The groundcar turned hard left into an alley behind an imposing building Kass didn't recognize. One weak security light illuminated a small door, dwarfed by the size of the loading platform next to it. Dear goddess. Maybe these men weren't the friends, or at least sympathizers, she'd begun to think they were.
Their leader-surely the captain, her captain-took Kass firmly by the arm, steering her through the unlocked door, down a corridor, and into what appeared to be a large storage room. Plasticrates were stacked to the ceiling along one wall and what looked like haphazard stacks of metal shelving along another. A uniformed guard, armed with a P-11 as nasty-looking as the one held by her captors, stepped out of the shadows.
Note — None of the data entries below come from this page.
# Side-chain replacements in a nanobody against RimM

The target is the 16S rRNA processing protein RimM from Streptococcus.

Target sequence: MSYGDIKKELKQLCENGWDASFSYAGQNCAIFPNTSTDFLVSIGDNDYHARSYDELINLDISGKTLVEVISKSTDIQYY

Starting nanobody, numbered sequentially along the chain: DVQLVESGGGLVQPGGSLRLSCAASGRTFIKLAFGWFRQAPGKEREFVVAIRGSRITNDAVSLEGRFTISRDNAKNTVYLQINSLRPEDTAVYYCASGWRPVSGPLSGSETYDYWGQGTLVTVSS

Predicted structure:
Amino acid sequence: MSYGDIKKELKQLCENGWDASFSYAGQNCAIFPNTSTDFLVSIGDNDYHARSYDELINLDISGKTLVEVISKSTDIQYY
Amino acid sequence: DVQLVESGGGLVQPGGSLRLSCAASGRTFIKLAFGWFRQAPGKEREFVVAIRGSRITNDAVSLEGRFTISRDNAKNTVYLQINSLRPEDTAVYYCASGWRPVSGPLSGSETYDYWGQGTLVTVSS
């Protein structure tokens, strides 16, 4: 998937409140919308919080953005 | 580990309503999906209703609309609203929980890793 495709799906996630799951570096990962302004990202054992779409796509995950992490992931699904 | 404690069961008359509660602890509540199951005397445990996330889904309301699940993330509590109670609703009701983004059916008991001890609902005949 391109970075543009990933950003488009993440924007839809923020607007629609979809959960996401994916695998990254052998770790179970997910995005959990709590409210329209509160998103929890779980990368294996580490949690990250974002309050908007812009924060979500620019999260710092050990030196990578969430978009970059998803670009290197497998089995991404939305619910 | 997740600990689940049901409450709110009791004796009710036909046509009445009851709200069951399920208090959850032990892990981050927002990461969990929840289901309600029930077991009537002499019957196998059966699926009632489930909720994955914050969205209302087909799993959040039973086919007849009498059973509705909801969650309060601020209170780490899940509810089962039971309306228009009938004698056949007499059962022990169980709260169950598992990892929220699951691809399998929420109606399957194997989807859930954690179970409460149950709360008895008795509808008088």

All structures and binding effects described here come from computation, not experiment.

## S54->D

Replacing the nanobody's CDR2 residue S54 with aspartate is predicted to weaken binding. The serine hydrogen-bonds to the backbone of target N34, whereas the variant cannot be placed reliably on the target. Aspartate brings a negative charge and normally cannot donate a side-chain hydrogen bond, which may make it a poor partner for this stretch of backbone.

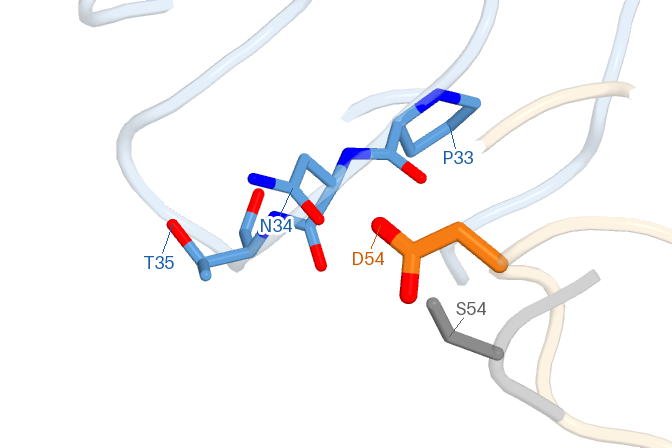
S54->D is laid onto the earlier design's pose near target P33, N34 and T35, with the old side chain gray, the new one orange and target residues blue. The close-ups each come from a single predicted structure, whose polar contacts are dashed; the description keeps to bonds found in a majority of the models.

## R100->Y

"See that she stays here," the leader told him. "Further orders later."
"Yes, sir."
The leader turned back to Kass. "Leave here and you're dead. Is that clear?"
She almost snapped out, "Aye, Captain," but settled for a simple yes.
To her astonishment the three men spun around and marched out, leaving her alone with the guard who looked as uncertain about what was going on as Kass was.
That was it? They'd done their job, parked her in a warehouse, and simply abandoned her? Going off to what? Frightening her peaceful, unarmed planet into submission?
"Cot in the corner," the guard told her, jerking his head toward the room's left corner. "Next to the sani-closet."
Still stunned by the abrupt departure of her kidnappers-rescuers?-Kass wandered in the direction the guard had indicated. Cot indeed. Nothing more than a thin mattress on legs and a blanket. With her carry-all set neatly on top. The sani-closet was exactly that, a closet barely big enough to turn around in. Never in her life, not even on board the confined space of Orion, had Kass Kiolani been expected to live in such . . . such . . .
Leave here and you're dead.
As prisons went, she should thank the goddess. She would endure.
Two mornings later, Kass's vow of endurance was already listing badly as she faced the reality of living in isolation day after day, week after week, year after year. She was sitting on the side of her cot, attempting to hold a paper plate in her lap while buttering a muffin and trying to shut out the smell of coffee rising from the cup sitting on the faustone floor at her feet. As much as she liked coffee, it reminded her of breakfasts in other times and other places, all infinitely superior to this one.